Flora thought it had all been a dream: the fine house they’d come to, her own bedroom with its floral wallpaper. Images she’d buried and forgotten keep swelling up from the depths of her memory.
The old cobbled courtyard hasn’t changed a bit. A few shiny cars are standing at the entrance to the garage. She walks up the wide, shallow steps to the house, opens the door, and goes inside. She remembers this hall, with its dark paneling and huge oil paintings.
She feels odd being inside a familiar place while carrying a loaded weapon.
Massive chandeliers light her way as she walks silently across dark Persian rugs.
She hears voices coming from the dining room, but no one has seen her yet.
She walks through the four salons one by one until she can see into the dining room. There are fresh-cut flowers in the vases standing in the window niches. Her former family is seated at the table, eating and conversing. None of them is looking in her direction.

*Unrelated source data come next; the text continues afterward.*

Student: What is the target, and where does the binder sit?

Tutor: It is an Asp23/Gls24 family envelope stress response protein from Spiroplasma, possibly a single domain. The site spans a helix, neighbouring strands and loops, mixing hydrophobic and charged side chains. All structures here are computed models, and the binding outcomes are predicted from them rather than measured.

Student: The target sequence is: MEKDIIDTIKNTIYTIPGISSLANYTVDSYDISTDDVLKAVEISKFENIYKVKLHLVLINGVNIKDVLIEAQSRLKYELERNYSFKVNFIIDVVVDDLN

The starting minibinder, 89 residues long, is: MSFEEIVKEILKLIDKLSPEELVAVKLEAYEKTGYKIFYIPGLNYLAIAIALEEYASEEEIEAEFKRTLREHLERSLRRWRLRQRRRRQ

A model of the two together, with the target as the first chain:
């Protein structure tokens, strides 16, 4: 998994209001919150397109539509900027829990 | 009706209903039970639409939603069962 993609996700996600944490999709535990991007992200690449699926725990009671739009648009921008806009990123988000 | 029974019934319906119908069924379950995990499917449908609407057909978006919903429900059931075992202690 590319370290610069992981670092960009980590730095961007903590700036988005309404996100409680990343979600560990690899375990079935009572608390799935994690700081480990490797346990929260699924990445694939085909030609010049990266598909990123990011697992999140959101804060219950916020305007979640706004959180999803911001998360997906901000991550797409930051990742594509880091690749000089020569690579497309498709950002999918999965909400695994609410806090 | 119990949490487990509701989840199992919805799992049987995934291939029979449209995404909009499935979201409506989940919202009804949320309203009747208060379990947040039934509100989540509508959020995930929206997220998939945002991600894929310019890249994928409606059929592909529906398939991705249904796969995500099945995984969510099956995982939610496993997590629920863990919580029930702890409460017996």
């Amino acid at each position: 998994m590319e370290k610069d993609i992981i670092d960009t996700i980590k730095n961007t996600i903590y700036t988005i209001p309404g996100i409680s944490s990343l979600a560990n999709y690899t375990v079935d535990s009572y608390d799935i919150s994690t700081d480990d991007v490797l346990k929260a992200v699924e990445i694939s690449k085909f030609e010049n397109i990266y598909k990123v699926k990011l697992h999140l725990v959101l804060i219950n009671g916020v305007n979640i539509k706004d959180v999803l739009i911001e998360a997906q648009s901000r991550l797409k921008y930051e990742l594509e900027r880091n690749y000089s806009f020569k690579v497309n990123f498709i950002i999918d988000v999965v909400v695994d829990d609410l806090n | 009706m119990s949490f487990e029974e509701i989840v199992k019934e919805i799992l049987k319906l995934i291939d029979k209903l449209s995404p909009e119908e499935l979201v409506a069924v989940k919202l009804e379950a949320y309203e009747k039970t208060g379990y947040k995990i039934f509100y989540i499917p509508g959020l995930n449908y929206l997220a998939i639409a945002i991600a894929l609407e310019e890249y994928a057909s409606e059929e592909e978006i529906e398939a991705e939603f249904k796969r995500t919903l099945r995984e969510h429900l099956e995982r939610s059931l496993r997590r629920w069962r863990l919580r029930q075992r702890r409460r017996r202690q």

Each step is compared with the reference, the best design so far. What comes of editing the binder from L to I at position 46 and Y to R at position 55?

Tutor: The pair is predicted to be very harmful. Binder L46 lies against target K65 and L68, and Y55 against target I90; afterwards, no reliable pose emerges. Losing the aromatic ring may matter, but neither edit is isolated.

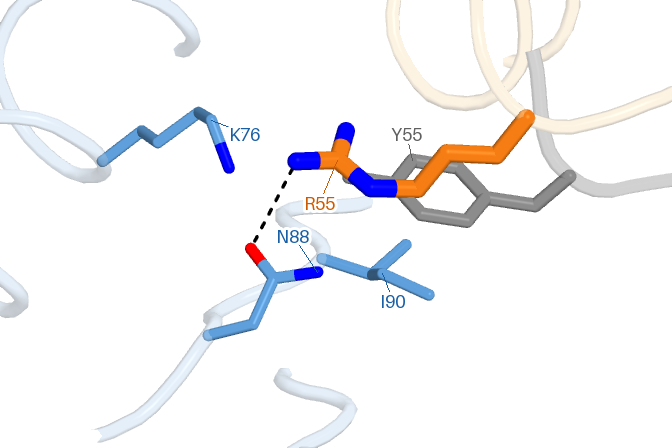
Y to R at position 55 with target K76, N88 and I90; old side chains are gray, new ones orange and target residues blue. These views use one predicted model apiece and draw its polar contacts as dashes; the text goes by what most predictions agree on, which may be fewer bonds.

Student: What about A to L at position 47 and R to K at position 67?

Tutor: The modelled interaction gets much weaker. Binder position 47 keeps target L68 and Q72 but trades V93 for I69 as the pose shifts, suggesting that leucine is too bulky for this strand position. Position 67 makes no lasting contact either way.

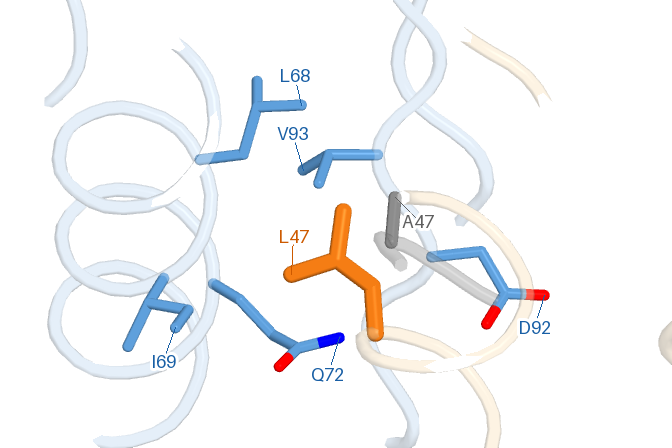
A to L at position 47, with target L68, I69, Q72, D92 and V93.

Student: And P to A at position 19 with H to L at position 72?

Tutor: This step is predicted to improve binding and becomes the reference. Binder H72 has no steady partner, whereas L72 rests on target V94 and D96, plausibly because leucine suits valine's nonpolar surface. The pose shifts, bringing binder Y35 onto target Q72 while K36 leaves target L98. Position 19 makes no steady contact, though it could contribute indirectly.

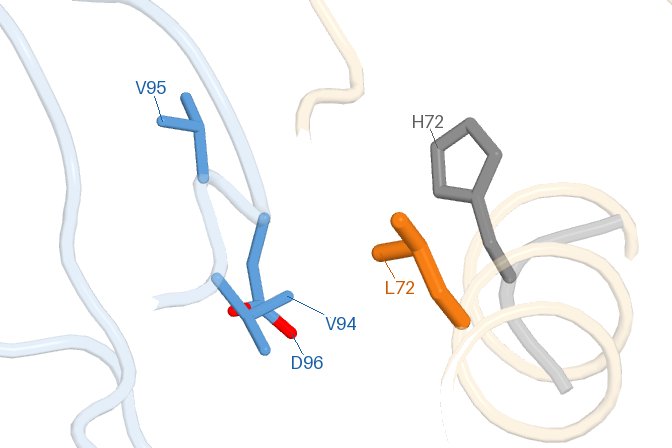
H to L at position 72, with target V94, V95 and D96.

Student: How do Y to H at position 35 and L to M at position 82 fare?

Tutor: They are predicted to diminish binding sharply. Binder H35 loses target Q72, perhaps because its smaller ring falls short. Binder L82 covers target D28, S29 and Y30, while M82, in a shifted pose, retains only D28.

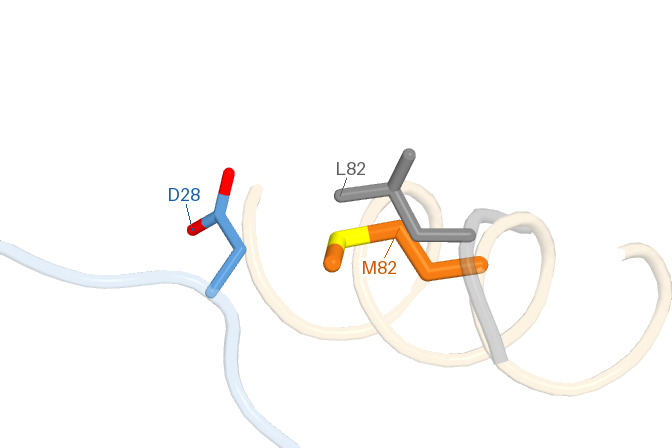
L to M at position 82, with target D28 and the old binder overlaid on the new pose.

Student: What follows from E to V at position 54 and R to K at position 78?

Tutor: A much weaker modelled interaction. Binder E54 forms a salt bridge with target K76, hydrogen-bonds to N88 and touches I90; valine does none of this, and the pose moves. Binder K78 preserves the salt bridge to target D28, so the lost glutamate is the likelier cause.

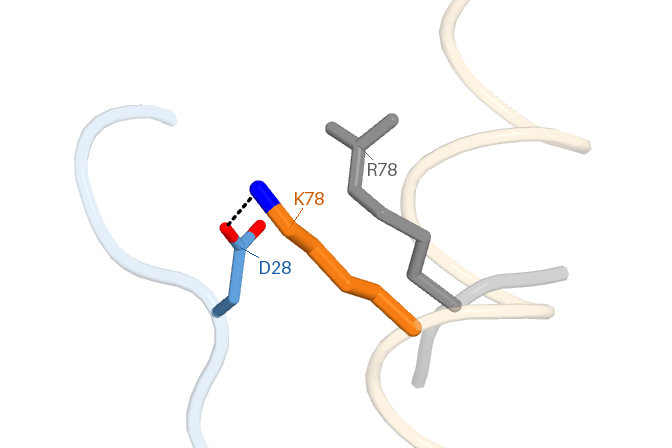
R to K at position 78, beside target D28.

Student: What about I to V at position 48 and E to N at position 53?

She shifts the moose rifle so that it is resting in the crook of her arm, holds it under the barrel, and puts her finger on the trigger.
She sees a movement from the corner of her eye and whirls around with her weapon raised. It’s just her own reflection in a mirror that goes from floo
r to ceiling. She’s aiming at herself. Her face is gray and her expression wild.
Still aiming the moose rifle, she walks into the dining room.
The table is decorated with tokens of the harvest: small sheaves of wheat, bunches of grapes, and clusters of plums and apples.
Flora remembers it is the day of thanksgiving.
The woman who was once her mother looks thin, fragile. She’s eating slowly with trembling hands. A napkin is spread over her lap.
A man is sitting between her parents. He’s just a bit older than she is. She does not recognize him, but she knows who he is.
Flora stops and the floor creaks beneath her feet.
Her father sees her first.
When the old man looks at her, he lowers his knife and fork and straightens his back. He says nothing. He just stares at her.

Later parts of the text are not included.